The strategic question is whether your segment will be viable in the next 24 months. “Assuming, you have an answer to that question, then you can ask, what do you do tactically,” Kim said.

Unfortunately, he said, most service providers can’t answer the question. “Nobody’s come up with an answer except don’t be in the consumer space,” he said. The bigger question is what is the prospect for VoIP services in the SMB and enterprise spaces? What prospects are there for independent VoIP providers given that they are being squeezed by telcos on one end and cablecos on the other?

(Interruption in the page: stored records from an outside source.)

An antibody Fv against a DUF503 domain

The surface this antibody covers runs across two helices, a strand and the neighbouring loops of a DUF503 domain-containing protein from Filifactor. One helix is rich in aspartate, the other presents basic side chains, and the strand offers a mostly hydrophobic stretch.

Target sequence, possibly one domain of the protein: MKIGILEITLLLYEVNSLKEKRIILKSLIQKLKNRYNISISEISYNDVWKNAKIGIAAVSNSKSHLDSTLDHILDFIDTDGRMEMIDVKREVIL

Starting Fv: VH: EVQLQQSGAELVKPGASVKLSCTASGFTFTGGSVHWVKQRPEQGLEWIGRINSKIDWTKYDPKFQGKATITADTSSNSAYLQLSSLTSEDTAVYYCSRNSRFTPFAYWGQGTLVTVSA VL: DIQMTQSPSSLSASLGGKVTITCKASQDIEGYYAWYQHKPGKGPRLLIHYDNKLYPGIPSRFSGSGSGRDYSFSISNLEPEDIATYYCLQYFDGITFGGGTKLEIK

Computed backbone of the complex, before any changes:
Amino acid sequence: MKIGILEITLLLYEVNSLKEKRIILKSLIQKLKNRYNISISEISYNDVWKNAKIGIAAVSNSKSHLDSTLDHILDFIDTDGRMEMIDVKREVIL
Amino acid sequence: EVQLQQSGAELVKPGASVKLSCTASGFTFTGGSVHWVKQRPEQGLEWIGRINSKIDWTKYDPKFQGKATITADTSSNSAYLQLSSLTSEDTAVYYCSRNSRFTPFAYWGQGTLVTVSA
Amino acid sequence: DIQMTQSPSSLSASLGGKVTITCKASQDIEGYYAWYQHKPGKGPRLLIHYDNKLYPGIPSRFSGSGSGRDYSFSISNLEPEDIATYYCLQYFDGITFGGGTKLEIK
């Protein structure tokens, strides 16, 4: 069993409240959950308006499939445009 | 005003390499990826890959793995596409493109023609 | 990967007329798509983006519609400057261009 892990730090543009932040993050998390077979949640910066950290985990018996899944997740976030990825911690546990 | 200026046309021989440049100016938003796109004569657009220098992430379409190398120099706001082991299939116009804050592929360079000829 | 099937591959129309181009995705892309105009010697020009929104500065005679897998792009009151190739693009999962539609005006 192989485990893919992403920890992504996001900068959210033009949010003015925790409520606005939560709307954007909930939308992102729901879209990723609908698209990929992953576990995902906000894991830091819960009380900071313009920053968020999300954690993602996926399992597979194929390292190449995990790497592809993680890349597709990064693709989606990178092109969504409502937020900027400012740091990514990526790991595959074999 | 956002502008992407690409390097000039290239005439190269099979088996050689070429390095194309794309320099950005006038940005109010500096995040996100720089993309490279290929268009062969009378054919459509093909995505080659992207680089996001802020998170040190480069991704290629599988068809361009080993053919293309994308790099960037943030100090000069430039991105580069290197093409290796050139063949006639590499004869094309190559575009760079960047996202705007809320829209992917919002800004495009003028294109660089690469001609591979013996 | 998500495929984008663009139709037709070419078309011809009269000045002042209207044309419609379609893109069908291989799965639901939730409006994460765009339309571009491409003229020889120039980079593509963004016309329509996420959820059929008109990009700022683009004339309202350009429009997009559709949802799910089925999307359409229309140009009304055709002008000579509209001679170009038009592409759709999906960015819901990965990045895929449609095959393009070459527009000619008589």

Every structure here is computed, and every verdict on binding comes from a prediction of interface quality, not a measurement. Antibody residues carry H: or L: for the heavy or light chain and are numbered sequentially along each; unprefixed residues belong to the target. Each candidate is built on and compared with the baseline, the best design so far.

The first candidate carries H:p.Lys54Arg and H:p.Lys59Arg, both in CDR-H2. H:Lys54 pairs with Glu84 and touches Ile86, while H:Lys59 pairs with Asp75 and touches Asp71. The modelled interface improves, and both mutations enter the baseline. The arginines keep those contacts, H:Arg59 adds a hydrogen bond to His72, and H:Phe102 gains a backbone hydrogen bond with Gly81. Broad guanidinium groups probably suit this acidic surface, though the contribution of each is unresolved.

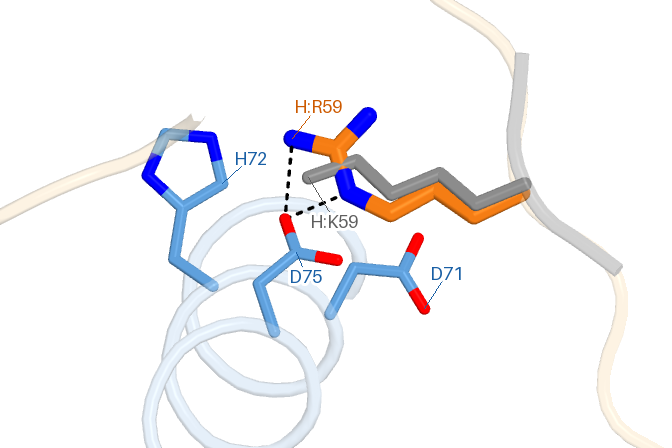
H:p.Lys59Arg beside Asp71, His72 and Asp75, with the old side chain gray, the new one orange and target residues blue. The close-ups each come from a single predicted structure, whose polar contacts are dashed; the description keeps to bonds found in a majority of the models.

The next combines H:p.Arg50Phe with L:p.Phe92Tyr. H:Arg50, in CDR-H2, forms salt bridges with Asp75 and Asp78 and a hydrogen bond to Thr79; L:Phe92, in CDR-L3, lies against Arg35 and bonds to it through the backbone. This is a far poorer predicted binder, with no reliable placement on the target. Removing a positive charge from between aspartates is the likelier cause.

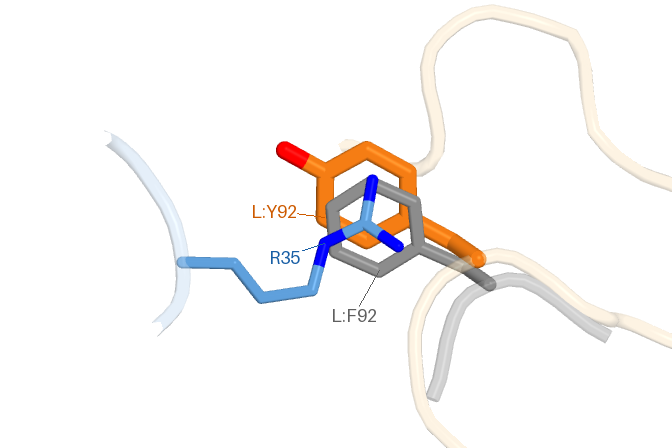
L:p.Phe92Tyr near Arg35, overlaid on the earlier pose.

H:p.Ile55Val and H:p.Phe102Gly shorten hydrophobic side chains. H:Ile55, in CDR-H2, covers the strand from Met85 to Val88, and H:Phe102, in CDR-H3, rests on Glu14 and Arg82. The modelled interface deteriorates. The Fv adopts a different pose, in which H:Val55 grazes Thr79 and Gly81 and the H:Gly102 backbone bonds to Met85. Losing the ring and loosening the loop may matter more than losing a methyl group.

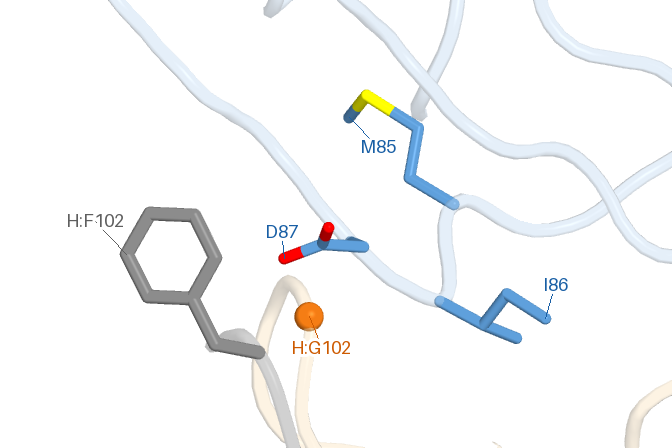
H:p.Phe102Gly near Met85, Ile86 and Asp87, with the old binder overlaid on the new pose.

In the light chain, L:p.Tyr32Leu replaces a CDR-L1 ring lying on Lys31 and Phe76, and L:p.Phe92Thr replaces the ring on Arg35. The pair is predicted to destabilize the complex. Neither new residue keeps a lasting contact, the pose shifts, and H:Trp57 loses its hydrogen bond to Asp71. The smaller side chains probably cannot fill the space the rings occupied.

“Its more than Vonage,” Kim said, referring to the beleaguered pure-play VoIP company. “How many customers are there to be gotten?”

Independent VoIP providers will struggle in 2008, Kim predicted, but it wont be because of the economy, but due to competition from cable. “When Comcast and Time Warner Cable get into the market, what will happen to the independent VoIP providers and the CLECs?” Kim asked. Already, he said, field force vendors serving independents have reported a dropoff in business as a result of the efforts by the cablecos to sell VoIP.

He said some CLECs dont think cable’s entry into the VoIP market will affect them. “Thats true initially,” he said. “Cable will chase small business first, so the CLEC enterprise customers are safe.”

Achieving success with VoIP in the SMB market is a bit of a gray area, Kim said. “It will be a couple of years before we know if there will be successful models among independent CLECs,” he said, noting that CLECs have a habit of buying growth. “When that stops, we’ll see what works and what doesnt.”